WHAT YOU WILL DO: Return the listing in full and exactly, but without a single picture.

======

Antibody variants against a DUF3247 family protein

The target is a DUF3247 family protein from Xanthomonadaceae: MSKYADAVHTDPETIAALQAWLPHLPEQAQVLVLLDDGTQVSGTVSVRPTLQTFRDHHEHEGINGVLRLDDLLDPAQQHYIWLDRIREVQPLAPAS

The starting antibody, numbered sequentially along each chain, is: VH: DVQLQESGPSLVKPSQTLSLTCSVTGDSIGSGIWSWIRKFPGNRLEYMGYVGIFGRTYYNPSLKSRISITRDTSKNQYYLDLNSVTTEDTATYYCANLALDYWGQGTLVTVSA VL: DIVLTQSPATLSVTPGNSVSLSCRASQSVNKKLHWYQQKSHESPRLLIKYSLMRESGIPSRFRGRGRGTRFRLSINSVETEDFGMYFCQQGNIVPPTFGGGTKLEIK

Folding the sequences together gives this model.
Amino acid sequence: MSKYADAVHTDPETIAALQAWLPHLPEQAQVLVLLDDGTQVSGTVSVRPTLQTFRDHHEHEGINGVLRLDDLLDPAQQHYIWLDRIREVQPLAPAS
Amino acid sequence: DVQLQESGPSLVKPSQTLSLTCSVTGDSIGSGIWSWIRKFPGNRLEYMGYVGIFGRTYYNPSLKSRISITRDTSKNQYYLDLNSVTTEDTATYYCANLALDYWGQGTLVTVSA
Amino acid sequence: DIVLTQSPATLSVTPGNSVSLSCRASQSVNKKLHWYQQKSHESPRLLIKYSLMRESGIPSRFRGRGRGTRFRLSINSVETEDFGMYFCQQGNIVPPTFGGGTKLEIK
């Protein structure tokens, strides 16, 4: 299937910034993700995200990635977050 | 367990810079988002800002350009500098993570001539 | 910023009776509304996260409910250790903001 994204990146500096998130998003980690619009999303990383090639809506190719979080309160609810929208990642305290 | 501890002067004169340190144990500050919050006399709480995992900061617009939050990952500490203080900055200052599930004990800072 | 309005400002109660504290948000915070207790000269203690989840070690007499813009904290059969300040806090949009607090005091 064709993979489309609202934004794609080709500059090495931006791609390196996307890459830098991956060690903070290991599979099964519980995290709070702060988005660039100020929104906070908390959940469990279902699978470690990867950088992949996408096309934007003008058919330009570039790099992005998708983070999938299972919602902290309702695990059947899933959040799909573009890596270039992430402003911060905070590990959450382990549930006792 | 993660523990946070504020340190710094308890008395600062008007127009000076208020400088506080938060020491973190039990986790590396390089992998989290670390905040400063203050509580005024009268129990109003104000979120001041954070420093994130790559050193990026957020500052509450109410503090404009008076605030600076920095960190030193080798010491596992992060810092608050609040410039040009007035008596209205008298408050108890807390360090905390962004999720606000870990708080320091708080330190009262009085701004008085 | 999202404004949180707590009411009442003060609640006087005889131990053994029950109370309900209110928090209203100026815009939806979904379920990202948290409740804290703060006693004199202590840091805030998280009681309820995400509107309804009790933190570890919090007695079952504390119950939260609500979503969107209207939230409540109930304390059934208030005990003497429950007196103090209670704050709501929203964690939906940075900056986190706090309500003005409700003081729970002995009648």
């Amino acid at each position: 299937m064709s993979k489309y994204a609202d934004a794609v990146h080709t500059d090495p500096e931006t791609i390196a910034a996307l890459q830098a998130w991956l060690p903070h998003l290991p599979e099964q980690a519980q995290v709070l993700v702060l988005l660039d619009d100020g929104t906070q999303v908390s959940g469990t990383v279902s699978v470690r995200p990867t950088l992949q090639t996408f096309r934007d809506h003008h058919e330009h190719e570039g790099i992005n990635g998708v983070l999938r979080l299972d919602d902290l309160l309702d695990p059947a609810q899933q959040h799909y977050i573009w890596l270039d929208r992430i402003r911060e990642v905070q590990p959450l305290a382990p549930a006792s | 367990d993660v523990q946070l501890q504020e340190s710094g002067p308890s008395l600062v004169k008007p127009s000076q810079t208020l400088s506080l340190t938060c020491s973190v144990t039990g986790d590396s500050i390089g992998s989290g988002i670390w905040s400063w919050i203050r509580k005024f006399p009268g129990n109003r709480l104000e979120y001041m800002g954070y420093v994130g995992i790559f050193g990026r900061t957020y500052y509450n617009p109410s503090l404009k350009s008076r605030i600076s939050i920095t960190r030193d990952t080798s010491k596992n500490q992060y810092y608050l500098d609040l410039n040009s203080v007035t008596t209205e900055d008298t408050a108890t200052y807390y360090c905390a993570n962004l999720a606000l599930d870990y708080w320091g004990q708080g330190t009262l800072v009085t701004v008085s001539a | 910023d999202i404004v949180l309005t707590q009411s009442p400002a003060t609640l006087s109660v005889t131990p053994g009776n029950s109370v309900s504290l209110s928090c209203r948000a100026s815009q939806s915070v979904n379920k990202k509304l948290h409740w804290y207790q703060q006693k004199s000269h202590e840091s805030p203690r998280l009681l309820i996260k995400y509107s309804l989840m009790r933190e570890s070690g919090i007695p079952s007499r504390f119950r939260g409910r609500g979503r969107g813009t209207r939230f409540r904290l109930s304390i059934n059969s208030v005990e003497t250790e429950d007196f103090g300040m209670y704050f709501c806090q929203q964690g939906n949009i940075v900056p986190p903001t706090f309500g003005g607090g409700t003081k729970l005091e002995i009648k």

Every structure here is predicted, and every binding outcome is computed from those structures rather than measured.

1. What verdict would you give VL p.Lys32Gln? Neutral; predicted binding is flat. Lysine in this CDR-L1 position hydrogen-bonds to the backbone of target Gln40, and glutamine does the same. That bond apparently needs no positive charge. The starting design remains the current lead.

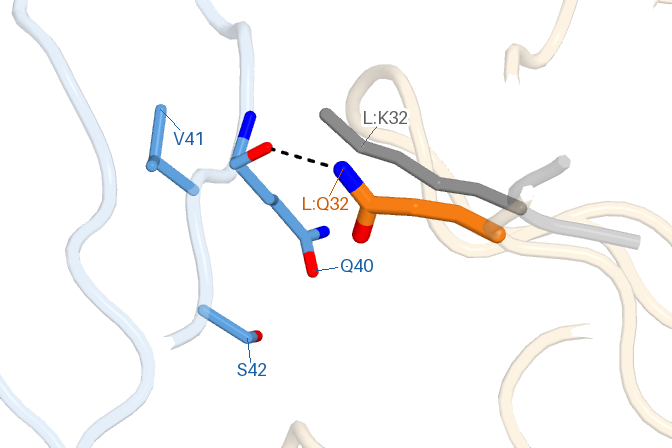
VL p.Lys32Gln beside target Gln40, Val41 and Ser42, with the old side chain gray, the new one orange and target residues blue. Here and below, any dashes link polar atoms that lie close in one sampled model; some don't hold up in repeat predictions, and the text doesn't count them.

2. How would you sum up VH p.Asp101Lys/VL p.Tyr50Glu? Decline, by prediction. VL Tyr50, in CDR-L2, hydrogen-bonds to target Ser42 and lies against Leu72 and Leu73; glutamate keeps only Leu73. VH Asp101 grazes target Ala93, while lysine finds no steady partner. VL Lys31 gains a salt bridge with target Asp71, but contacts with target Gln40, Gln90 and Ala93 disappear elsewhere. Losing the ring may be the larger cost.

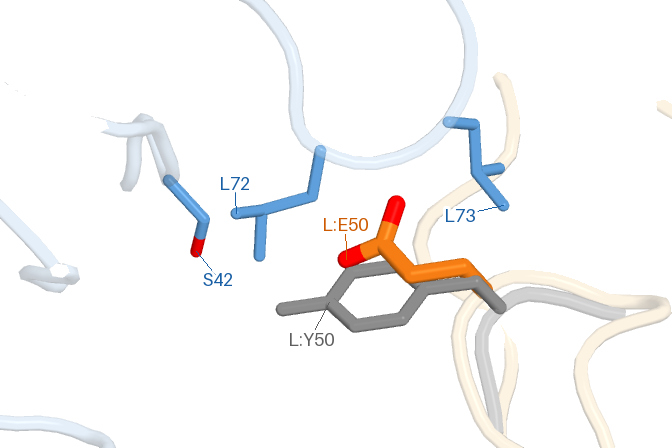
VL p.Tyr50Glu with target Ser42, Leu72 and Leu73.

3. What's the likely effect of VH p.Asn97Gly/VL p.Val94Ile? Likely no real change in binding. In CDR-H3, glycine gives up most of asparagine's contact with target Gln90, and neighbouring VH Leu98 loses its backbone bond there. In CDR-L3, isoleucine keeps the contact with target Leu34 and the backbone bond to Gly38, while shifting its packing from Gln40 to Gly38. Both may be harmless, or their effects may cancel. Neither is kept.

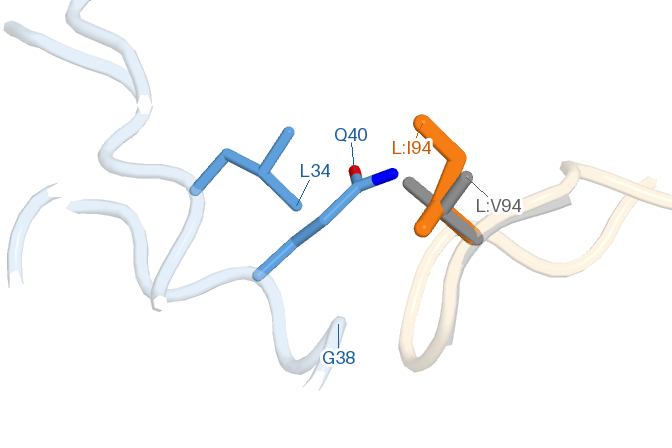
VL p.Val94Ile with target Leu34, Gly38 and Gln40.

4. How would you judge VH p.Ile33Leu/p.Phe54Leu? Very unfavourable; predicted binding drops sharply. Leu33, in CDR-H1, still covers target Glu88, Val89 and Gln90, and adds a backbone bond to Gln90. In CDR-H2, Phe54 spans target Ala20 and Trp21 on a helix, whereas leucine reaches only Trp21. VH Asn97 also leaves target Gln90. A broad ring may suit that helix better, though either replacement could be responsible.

======

ANSWER SECTION:
Antibody variants against a DUF3247 family protein

The target is a DUF3247 family protein from Xanthomonadaceae: MSKYADAVHTDPETIAALQAWLPHLPEQAQVLVLLDDGTQVSGTVSVRPTLQTFRDHHEHEGINGVLRLDDLLDPAQQHYIWLDRIREVQPLAPAS

The starting antibody, numbered sequentially along each chain, is: VH: DVQLQESGPSLVKPSQTLSLTCSVTGDSIGSGIWSWIRKFPGNRLEYMGYVGIFGRTYYNPSLKSRISITRDTSKNQYYLDLNSVTTEDTATYYCANLALDYWGQGTLVTVSA VL: DIVLTQSPATLSVTPGNSVSLSCRASQSVNKKLHWYQQKSHESPRLLIKYSLMRESGIPSRFRGRGRGTRFRLSINSVETEDFGMYFCQQGNIVPPTFGGGTKLEIK

Folding the sequences together gives this model.
Amino acid sequence: MSKYADAVHTDPETIAALQAWLPHLPEQAQVLVLLDDGTQVSGTVSVRPTLQTFRDHHEHEGINGVLRLDDLLDPAQQHYIWLDRIREVQPLAPAS
Amino acid sequence: DVQLQESGPSLVKPSQTLSLTCSVTGDSIGSGIWSWIRKFPGNRLEYMGYVGIFGRTYYNPSLKSRISITRDTSKNQYYLDLNSVTTEDTATYYCANLALDYWGQGTLVTVSA
Amino acid sequence: DIVLTQSPATLSVTPGNSVSLSCRASQSVNKKLHWYQQKSHESPRLLIKYSLMRESGIPSRFRGRGRGTRFRLSINSVETEDFGMYFCQQGNIVPPTFGGGTKLEIK
């Protein structure tokens, strides 16, 4: 299937910034993700995200990635977050 | 367990810079988002800002350009500098993570001539 | 910023009776509304996260409910250790903001 994204990146500096998130998003980690619009999303990383090639809506190719979080309160609810929208990642305290 | 501890002067004169340190144990500050919050006399709480995992900061617009939050990952500490203080900055200052599930004990800072 | 309005400002109660504290948000915070207790000269203690989840070690007499813009904290059969300040806090949009607090005091 064709993979489309609202934004794609080709500059090495931006791609390196996307890459830098991956060690903070290991599979099964519980995290709070702060988005660039100020929104906070908390959940469990279902699978470690990867950088992949996408096309934007003008058919330009570039790099992005998708983070999938299972919602902290309702695990059947899933959040799909573009890596270039992430402003911060905070590990959450382990549930006792 | 993660523990946070504020340190710094308890008395600062008007127009000076208020400088506080938060020491973190039990986790590396390089992998989290670390905040400063203050509580005024009268129990109003104000979120001041954070420093994130790559050193990026957020500052509450109410503090404009008076605030600076920095960190030193080798010491596992992060810092608050609040410039040009007035008596209205008298408050108890807390360090905390962004999720606000870990708080320091708080330190009262009085701004008085 | 999202404004949180707590009411009442003060609640006087005889131990053994029950109370309900209110928090209203100026815009939806979904379920990202948290409740804290703060006693004199202590840091805030998280009681309820995400509107309804009790933190570890919090007695079952504390119950939260609500979503969107209207939230409540109930304390059934208030005990003497429950007196103090209670704050709501929203964690939906940075900056986190706090309500003005409700003081729970002995009648």
């Amino acid at each position: 299937m064709s993979k489309y994204a609202d934004a794609v990146h080709t500059d090495p500096e931006t791609i390196a910034a996307l890459q830098a998130w991956l060690p903070h998003l290991p599979e099964q980690a519980q995290v709070l993700v702060l988005l660039d619009d100020g929104t906070q999303v908390s959940g469990t990383v279902s699978v470690r995200p990867t950088l992949q090639t996408f096309r934007d809506h003008h058919e330009h190719e570039g790099i992005n990635g998708v983070l999938r979080l299972d919602d902290l309160l309702d695990p059947a609810q899933q959040h799909y977050i573009w890596l270039d929208r992430i402003r911060e990642v905070q590990p959450l305290a382990p549930a006792s | 367990d993660v523990q946070l501890q504020e340190s710094g002067p308890s008395l600062v004169k008007p127009s000076q810079t208020l400088s506080l340190t938060c020491s973190v144990t039990g986790d590396s500050i390089g992998s989290g988002i670390w905040s400063w919050i203050r509580k005024f006399p009268g129990n109003r709480l104000e979120y001041m800002g954070y420093v994130g995992i790559f050193g990026r900061t957020y500052y509450n617009p109410s503090l404009k350009s008076r605030i600076s939050i920095t960190r030193d990952t080798s010491k596992n500490q992060y810092y608050l500098d609040l410039n040009s203080v007035t008596t209205e900055d008298t408050a108890t200052y807390y360090c905390a993570n962004l999720a606000l599930d870990y708080w320091g004990q708080g330190t009262l800072v009085t701004v008085s001539a | 910023d999202i404004v949180l309005t707590q009411s009442p400002a003060t609640l006087s109660v005889t131990p053994g009776n029950s109370v309900s504290l209110s928090c209203r948000a100026s815009q939806s915070v979904n379920k990202k509304l948290h409740w804290y207790q703060q006693k004199s000269h202590e840091s805030p203690r998280l009681l309820i996260k995400y509107s309804l989840m009790r933190e570890s070690g919090i007695p079952s007499r504390f119950r939260g409910r609500g979503r969107g813009t209207r939230f409540r904290l109930s304390i059934n059969s208030v005990e003497t250790e429950d007196f103090g300040m209670y704050f709501c806090q929203q964690g939906n949009i940075v900056p986190p903001t706090f309500g003005g607090g409700t003081k729970l005091e002995i009648k």

Every structure here is predicted, and every binding outcome is computed from those structures rather than measured.

1. What verdict would you give VL p.Lys32Gln? Neutral; predicted binding is flat. Lysine in this CDR-L1 position hydrogen-bonds to the backbone of target Gln40, and glutamine does the same. That bond apparently needs no positive charge. The starting design remains the current lead.

VL p.Lys32Gln beside target Gln40, Val41 and Ser42, with the old side chain gray, the new one orange and target residues blue. Here and below, any dashes link polar atoms that lie close in one sampled model; some don't hold up in repeat predictions, and the text doesn't count them.

2. How would you sum up VH p.Asp101Lys/VL p.Tyr50Glu? Decline, by prediction. VL Tyr50, in CDR-L2, hydrogen-bonds to target Ser42 and lies against Leu72 and Leu73; glutamate keeps only Leu73. VH Asp101 grazes target Ala93, while lysine finds no steady partner. VL Lys31 gains a salt bridge with target Asp71, but contacts with target Gln40, Gln90 and Ala93 disappear elsewhere. Losing the ring may be the larger cost.

VL p.Tyr50Glu with target Ser42, Leu72 and Leu73.

3. What's the likely effect of VH p.Asn97Gly/VL p.Val94Ile? Likely no real change in binding. In CDR-H3, glycine gives up most of asparagine's contact with target Gln90, and neighbouring VH Leu98 loses its backbone bond there. In CDR-L3, isoleucine keeps the contact with target Leu34 and the backbone bond to Gly38, while shifting its packing from Gln40 to Gly38. Both may be harmless, or their effects may cancel. Neither is kept.

VL p.Val94Ile with target Leu34, Gly38 and Gln40.

4. How would you judge VH p.Ile33Leu/p.Phe54Leu? Very unfavourable; predicted binding drops sharply. Leu33, in CDR-H1, still covers target Glu88, Val89 and Gln90, and adds a backbone bond to Gln90. In CDR-H2, Phe54 spans target Ala20 and Trp21 on a helix, whereas leucine reaches only Trp21. VH Asn97 also leaves target Gln90. A broad ring may suit that helix better, though either replacement could be responsible.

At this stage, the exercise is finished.